Source records:
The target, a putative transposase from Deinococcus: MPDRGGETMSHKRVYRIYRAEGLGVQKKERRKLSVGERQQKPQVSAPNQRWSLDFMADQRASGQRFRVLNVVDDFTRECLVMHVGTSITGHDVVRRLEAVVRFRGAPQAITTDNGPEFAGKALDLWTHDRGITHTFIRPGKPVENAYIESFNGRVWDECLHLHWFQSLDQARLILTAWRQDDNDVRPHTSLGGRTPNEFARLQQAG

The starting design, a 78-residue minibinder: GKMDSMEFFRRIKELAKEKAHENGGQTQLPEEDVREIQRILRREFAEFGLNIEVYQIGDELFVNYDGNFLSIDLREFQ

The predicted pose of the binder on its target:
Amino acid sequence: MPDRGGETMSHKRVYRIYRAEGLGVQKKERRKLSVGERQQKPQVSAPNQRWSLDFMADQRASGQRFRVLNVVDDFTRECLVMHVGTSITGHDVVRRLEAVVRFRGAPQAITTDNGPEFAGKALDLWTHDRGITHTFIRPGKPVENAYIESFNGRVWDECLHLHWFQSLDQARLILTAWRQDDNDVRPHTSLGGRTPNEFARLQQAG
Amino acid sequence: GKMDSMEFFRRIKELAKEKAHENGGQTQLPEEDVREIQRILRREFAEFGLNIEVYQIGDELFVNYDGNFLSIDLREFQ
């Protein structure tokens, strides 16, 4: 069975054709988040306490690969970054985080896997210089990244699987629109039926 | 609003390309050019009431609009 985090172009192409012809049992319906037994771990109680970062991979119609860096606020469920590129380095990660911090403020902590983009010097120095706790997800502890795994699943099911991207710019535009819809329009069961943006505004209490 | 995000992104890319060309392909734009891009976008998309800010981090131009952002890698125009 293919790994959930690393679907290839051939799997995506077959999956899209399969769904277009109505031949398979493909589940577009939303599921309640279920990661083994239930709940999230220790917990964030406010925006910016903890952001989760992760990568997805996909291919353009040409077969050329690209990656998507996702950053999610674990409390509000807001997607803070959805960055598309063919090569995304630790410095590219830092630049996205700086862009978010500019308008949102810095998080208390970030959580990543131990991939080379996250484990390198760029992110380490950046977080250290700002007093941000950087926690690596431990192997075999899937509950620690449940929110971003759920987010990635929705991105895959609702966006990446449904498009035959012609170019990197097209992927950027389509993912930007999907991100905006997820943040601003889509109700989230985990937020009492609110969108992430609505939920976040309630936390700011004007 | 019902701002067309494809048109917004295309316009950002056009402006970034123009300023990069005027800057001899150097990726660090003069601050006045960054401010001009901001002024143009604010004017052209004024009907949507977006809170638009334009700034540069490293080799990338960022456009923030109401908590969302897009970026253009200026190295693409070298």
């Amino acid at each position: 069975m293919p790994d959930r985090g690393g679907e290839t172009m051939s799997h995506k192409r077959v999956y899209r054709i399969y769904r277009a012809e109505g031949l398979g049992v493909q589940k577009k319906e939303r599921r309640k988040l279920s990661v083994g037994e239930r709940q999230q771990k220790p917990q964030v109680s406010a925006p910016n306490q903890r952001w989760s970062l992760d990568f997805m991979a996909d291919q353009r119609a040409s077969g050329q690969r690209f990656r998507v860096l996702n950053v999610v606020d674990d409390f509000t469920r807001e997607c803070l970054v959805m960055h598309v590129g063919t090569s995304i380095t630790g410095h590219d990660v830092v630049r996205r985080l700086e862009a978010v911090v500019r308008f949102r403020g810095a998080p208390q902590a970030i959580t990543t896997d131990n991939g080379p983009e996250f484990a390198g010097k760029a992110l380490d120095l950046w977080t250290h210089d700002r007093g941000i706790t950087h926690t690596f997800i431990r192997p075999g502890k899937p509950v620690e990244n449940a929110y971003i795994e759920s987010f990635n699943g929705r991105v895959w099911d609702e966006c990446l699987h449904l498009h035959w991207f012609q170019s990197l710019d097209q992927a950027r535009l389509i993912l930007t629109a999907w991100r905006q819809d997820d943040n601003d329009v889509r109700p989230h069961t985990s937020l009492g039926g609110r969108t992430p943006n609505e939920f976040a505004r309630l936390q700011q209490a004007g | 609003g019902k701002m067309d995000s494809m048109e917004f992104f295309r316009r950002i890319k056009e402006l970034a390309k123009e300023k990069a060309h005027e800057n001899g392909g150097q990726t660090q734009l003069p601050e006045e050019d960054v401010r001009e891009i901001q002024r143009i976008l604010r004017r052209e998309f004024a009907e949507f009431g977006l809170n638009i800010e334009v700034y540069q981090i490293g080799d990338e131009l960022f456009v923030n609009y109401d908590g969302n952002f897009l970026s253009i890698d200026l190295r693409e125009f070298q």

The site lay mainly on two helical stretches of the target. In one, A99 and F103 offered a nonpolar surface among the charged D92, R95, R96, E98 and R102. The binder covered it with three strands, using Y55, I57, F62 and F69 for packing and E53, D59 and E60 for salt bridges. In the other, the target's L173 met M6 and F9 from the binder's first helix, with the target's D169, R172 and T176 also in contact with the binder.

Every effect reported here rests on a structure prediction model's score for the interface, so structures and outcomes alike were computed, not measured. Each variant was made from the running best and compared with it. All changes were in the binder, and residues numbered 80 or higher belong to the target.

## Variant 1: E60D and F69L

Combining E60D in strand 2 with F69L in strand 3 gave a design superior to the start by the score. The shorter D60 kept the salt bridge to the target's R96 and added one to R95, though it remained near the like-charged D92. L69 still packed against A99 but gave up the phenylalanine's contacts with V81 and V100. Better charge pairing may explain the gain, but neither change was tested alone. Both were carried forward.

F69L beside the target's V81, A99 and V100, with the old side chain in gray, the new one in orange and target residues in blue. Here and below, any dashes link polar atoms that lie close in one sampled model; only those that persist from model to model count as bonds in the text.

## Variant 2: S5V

*YOUR ASSIGNMENT*: Across the records above, return every line that contains the word "GKMDSMEFFRRIKELAKEKAHENGGQTQLPEEDVREIQRILRREFAEFGLNIEVYQIGDELFVNYDGNFLSIDLREFQ".

*EXERCISE SOLUTION*:
The starting design, a 78-residue minibinder: GKMDSMEFFRRIKELAKEKAHENGGQTQLPEEDVREIQRILRREFAEFGLNIEVYQIGDELFVNYDGNFLSIDLREFQ
Amino acid sequence: GKMDSMEFFRRIKELAKEKAHENGGQTQLPEEDVREIQRILRREFAEFGLNIEVYQIGDELFVNYDGNFLSIDLREFQ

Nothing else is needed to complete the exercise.